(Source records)
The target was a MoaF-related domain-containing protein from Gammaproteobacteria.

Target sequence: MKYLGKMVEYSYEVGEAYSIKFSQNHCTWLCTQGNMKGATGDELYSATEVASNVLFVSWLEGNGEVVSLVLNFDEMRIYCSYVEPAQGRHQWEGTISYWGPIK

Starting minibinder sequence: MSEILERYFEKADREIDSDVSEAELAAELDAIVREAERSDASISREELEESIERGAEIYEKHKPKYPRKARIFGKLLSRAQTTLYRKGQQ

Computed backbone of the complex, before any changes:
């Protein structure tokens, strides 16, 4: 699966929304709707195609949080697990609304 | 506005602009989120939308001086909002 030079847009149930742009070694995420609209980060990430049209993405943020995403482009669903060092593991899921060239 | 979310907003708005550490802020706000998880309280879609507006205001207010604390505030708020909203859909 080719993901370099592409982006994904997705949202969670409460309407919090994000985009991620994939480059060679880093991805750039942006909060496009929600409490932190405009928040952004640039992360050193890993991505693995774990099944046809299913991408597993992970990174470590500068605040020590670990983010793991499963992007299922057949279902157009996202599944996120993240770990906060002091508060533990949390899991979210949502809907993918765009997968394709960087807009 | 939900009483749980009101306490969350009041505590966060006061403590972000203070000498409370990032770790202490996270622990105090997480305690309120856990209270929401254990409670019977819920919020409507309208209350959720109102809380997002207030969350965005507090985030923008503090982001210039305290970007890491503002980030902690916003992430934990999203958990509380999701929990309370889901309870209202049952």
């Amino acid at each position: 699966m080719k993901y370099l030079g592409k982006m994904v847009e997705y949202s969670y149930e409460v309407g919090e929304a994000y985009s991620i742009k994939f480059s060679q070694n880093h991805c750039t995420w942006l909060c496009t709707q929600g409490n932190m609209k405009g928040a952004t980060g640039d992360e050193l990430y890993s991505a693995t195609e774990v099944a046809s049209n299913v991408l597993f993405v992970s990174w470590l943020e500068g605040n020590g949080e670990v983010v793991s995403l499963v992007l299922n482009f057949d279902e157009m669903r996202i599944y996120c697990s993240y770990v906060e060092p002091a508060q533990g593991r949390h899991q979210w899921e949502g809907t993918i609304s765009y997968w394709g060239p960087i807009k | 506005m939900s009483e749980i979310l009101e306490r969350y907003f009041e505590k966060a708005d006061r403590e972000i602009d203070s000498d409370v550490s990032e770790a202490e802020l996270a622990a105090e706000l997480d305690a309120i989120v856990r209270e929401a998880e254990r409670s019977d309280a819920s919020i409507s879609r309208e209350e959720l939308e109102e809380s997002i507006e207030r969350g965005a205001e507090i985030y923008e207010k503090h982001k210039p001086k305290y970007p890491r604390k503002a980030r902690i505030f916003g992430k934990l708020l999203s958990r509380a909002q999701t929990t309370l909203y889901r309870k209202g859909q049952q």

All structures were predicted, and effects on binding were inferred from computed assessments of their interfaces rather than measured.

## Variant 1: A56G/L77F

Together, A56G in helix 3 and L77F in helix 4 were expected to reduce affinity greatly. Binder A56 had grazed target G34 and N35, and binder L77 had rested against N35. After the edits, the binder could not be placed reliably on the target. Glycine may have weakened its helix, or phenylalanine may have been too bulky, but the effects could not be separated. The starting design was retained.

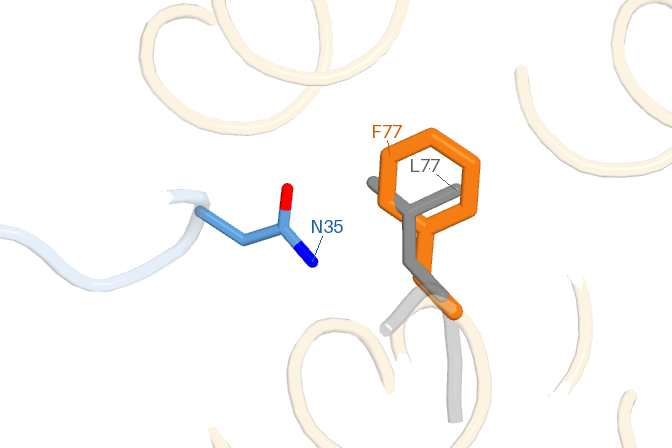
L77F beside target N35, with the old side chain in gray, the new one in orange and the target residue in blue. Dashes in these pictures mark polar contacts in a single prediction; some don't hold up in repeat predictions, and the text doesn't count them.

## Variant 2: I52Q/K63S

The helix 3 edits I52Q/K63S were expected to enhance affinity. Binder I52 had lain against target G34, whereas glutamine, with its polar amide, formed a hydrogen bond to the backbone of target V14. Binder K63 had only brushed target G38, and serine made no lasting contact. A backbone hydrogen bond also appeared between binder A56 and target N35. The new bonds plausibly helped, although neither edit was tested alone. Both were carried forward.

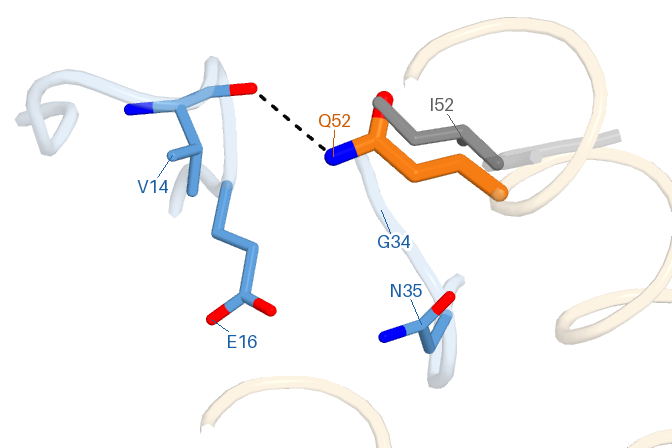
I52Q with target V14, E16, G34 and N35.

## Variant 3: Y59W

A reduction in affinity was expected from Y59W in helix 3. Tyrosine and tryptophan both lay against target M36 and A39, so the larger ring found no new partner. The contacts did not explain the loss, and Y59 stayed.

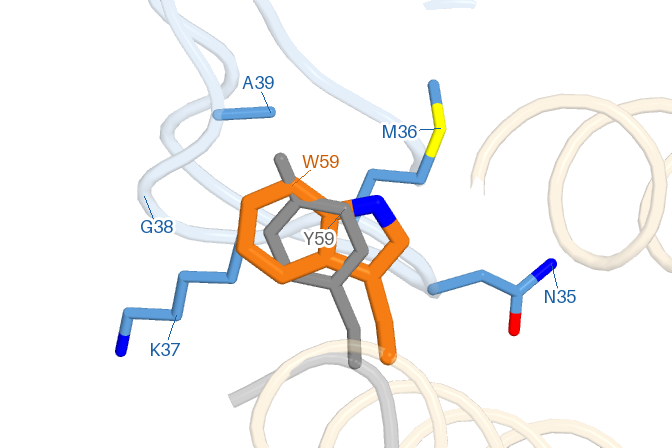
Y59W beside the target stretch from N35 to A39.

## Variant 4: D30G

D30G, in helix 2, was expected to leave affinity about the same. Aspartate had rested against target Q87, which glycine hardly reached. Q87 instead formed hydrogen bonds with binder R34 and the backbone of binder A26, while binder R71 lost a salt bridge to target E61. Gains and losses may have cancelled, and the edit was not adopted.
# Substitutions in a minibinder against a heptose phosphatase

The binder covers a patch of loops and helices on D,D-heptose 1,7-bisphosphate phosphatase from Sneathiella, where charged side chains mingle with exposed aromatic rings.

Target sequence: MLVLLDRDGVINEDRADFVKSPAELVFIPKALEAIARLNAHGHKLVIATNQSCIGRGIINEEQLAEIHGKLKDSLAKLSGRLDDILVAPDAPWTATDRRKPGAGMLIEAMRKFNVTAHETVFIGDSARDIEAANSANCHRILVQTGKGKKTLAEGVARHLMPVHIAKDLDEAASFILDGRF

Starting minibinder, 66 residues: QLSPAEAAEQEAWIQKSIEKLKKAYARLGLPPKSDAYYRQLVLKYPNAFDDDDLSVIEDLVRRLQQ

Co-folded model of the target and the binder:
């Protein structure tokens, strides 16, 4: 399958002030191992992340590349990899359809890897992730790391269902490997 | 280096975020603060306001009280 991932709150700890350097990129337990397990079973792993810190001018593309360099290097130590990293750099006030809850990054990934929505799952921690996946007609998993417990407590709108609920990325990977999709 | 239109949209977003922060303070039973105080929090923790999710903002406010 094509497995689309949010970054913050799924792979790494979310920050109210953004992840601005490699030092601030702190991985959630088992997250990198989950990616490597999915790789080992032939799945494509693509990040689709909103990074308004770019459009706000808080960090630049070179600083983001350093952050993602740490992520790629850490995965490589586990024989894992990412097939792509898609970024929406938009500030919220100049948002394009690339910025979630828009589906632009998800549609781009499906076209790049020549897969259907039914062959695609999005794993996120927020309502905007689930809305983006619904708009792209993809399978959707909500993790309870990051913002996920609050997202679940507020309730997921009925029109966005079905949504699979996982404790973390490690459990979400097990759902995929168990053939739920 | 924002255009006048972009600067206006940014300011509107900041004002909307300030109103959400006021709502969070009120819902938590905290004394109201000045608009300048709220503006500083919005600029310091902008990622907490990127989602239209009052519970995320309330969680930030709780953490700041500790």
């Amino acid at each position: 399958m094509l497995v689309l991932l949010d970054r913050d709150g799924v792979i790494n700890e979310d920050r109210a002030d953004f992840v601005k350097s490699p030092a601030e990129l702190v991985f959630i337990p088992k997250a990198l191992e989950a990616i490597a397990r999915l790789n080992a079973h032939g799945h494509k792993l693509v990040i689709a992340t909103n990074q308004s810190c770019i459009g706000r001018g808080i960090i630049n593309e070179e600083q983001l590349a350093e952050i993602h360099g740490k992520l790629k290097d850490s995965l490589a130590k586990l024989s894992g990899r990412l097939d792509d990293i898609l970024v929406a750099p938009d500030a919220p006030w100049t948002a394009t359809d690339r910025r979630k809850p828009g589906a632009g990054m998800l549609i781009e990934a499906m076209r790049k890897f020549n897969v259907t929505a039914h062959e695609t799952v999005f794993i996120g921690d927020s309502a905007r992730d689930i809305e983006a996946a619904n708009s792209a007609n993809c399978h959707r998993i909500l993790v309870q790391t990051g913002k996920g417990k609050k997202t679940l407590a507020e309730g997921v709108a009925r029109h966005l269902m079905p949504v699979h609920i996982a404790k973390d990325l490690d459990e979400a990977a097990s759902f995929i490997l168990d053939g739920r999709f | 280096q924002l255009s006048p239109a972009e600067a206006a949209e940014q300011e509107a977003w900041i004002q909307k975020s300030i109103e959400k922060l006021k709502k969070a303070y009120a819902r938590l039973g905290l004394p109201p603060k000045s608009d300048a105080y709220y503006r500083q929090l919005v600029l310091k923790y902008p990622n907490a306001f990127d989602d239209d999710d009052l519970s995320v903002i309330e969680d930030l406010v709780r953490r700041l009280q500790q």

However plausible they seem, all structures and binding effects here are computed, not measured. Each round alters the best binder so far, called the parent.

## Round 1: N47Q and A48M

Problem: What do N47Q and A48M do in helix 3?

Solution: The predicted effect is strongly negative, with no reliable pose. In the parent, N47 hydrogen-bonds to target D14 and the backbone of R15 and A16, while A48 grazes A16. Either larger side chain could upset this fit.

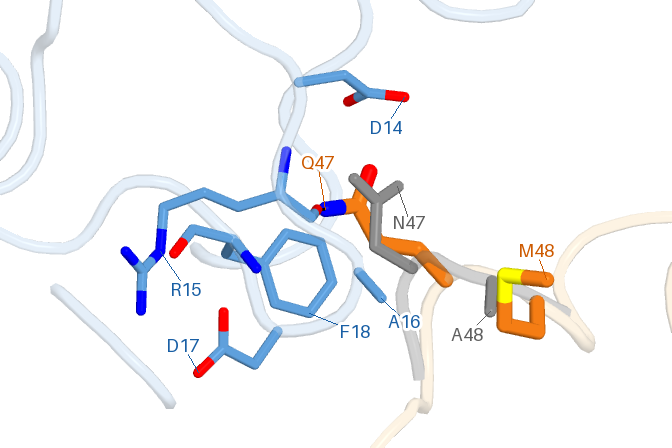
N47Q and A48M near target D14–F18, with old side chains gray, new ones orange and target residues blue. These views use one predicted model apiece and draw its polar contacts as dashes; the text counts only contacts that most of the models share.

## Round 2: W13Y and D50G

__EXERCISE__
Repeat exactly the lines above, starting with the first line of the records and finishing with the line holding "Computed backbone of". Add no other line.

__EXERCISE OUTPUT__
The target was a MoaF-related domain-containing protein from Gammaproteobacteria.

Target sequence: MKYLGKMVEYSYEVGEAYSIKFSQNHCTWLCTQGNMKGATGDELYSATEVASNVLFVSWLEGNGEVVSLVLNFDEMRIYCSYVEPAQGRHQWEGTISYWGPIK

Starting minibinder sequence: MSEILERYFEKADREIDSDVSEAELAAELDAIVREAERSDASISREELEESIERGAEIYEKHKPKYPRKARIFGKLLSRAQTTLYRKGQQ

Computed backbone of the complex, before any changes:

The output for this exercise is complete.